Lisa Heneghan, global chief digital officer at KPMG International, says this shift presents considerable opportunities for software engineers, data scientists and other skilled technology workers in the next 12 months and beyond, regardless of what happens in the economy.
"The high level of interdependence between new data technologies – machine learning or natural language processing, for example – and cloud platforms is especially challenging for legacy technology organizations," Heneghan tells ZDNET.
The technical expertise needed to support the rapid adoption of cloud is something hiring managers need to think about as they head into 2023 – particularly as legacy systems expire and new and existing platforms interconnect.
Companies may find it difficult to upskill existing enterprise application teams, says Heneghan. Instead, they may need to find what she calls "entirely new" groups of hard-to-hire talent. That's perhaps no surprise: according to KPMG's Global Tech Report, talent shortages remain the number one barrier to organizations adopting digital tech.
The lack of cybersecurity staff – which is facing a dual challenge of extreme demand and high rates of stress and burnout-related attrition – has become particularly acute over the past year.
This is because IT and business leaders appear to finally be waking up to the fact that cybersecurity needs to be built into every business decision, particularly now that much of their day-to-day work is being conducted off-premises by distributed teams.
Malware and ransomware continue to evolve, and as new techniques and attack vectors are identified by hackers, companies will see every inch of their IT defences poked and probed by malicious actors.
"Wherever the data goes, bad actors are bound to follow," says David Hewitt, cloud platform director at IBM.
Hewitt says the rise of hybrid cloud has raised specific challenges for security by creating more potential entry points for malicious code and similar threats. "As digital infrastructure becomes more complex, businesses need to avoid falling victim to the 'Frankencloud' – an environment that's difficult to navigate and nearly impossible to secure," Hewitt tells ZDNET.
Third and fourth-party dependencies in cloud services are creating additional vulnerabilities and "blind spots" that can be exploited by hackers, says Hewitt. He warns that these need to be identified and addressed before they turn into a major and unmanageable issue.
"As organizations embrace a hybrid cloud approach, they must stay vigilant. By ensuring they have a holistic approach to security and a clear view of data residing across their entire hybrid cloud infrastructure, organizations can better prevent risk."

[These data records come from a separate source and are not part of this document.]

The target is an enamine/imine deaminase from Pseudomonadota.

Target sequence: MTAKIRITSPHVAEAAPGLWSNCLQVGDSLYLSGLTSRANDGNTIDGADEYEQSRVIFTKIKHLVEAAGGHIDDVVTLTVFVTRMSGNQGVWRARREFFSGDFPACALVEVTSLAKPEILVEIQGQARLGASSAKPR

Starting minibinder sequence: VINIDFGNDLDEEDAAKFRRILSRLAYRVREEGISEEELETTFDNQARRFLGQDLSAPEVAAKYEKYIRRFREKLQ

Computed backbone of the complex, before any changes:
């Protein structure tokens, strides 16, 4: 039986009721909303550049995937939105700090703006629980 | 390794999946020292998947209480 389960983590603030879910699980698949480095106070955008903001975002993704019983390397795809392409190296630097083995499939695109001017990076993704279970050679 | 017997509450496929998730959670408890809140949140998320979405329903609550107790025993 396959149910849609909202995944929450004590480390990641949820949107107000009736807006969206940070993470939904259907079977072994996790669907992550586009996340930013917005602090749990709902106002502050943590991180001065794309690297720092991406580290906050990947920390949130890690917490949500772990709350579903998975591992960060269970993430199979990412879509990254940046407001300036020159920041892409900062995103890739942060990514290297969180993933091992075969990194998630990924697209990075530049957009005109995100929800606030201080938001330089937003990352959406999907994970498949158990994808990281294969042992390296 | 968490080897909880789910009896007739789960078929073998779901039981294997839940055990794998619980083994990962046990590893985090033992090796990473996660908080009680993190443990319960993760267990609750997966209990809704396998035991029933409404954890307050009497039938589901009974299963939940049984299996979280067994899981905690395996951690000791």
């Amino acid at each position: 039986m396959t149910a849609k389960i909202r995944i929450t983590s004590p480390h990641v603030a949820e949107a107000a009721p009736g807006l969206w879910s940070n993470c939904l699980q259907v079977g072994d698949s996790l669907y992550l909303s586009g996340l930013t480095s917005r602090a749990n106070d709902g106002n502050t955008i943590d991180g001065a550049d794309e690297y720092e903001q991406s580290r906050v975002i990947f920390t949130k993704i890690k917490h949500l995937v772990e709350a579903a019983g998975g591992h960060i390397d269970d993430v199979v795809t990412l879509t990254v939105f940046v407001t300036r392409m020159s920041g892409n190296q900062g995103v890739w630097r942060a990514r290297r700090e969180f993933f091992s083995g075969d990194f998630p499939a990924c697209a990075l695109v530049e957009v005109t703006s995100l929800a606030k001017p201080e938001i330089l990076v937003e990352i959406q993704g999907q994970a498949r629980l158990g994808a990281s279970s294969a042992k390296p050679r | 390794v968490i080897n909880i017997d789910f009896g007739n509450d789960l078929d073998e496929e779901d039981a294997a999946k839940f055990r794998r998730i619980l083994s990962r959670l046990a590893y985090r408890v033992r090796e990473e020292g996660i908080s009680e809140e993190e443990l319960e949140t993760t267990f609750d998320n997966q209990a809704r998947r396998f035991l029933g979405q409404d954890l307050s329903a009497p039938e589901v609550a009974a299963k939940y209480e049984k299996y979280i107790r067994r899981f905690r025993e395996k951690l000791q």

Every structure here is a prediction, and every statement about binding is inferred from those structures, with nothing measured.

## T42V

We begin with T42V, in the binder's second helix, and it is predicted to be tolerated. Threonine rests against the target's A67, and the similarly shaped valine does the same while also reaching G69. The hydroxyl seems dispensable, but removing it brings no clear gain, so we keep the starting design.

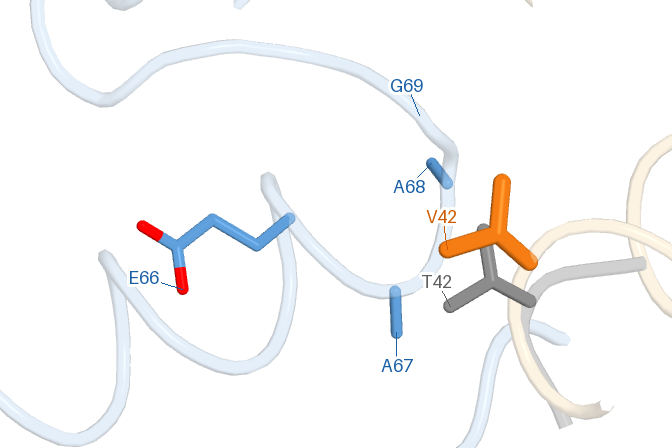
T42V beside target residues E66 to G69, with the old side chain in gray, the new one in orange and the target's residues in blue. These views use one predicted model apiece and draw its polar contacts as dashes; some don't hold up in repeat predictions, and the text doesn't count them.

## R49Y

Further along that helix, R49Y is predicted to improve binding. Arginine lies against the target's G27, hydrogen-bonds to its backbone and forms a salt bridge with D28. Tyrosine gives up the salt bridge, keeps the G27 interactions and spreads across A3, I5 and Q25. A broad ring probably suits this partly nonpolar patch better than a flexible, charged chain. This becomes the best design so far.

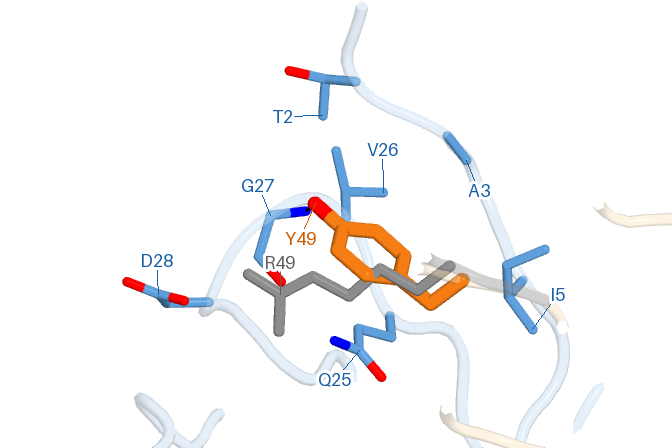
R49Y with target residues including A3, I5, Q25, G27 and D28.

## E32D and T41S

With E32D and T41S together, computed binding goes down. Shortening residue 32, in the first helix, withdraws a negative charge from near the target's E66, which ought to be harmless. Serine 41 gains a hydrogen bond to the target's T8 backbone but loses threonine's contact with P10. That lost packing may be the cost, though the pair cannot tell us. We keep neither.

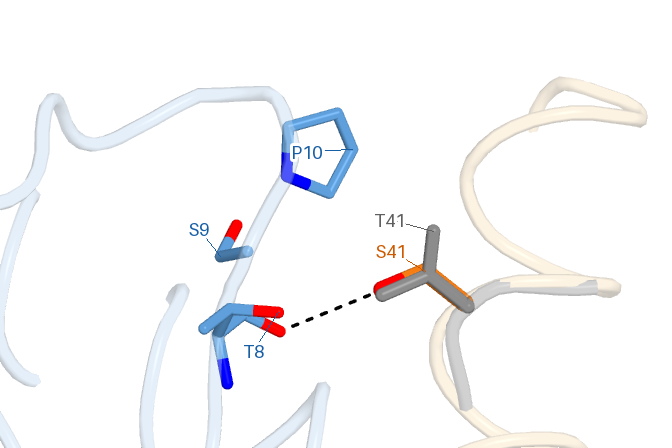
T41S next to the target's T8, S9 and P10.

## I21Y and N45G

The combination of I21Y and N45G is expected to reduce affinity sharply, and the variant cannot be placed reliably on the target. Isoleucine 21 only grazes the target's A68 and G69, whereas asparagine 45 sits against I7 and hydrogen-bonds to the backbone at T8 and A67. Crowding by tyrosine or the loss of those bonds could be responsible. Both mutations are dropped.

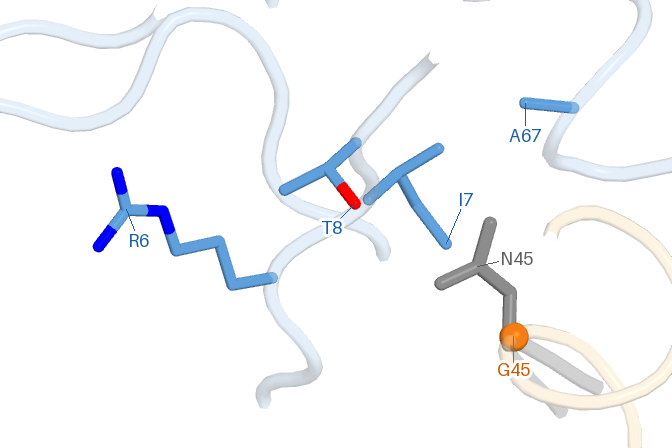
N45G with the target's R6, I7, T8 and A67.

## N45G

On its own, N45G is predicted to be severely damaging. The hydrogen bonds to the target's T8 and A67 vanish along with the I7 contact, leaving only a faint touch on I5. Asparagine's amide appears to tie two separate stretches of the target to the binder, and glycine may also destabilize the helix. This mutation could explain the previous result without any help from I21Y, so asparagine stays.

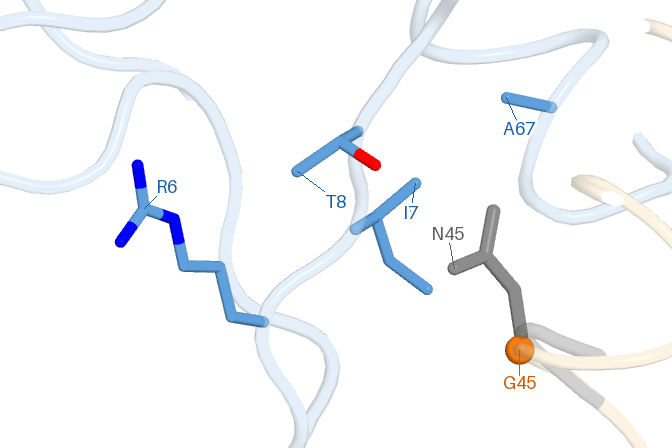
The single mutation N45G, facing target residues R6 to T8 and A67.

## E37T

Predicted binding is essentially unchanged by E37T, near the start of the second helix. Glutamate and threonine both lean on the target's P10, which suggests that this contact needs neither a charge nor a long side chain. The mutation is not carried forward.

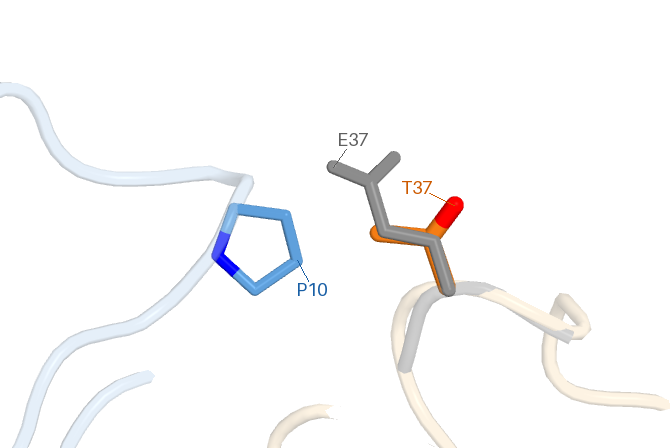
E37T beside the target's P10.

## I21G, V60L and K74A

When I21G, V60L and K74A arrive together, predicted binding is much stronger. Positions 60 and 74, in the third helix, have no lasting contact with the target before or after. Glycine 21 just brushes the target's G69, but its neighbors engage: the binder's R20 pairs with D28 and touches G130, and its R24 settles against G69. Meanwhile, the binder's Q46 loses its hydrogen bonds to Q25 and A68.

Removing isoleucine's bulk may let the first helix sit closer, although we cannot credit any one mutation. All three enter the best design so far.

Hewitt says leaders need to make architectural decisions based on what environment and which infrastructure type fits best, rather than an overzealous, "rip and replace" approach. "When done appropriately, the benefits of modernisation can lead to increased agility, security, on-demand scalability, and cost savings over time," he says.
But even the cloud isn't invulnerable to the effects of an economic slump. Gartner expects that cloud application infrastructure services (PaaS) and software-as-a-service (SaaS) will see the most significant impacts from inflation in the next 12 months; again, this is partly due to staffing challenges. "Higher-wage and more skilled staff are required to develop modern SaaS applications, so organizations will be challenged as hiring is reduced to control costs," , vice president analyst at Gartner.
"Organizations can only spend what they have. Cloud spending could decrease if overall IT budgets shrink, given that cloud continues to be the largest chunk of IT spend and proportionate budget growth."
Regardless, the outlook for cloud professionals and other professionals in 2023 remains optimistic, for now.
"As businesses continue to recognize the value and necessity of investing in the cloud, jobs in this sector are anticipated to be as recession-proof as any crucial tech job in 2023," says Heneghan.
"For businesses, it means [positioning] themselves as compelling workplaces, identifying and clearly communicating the development opportunities and benefits available."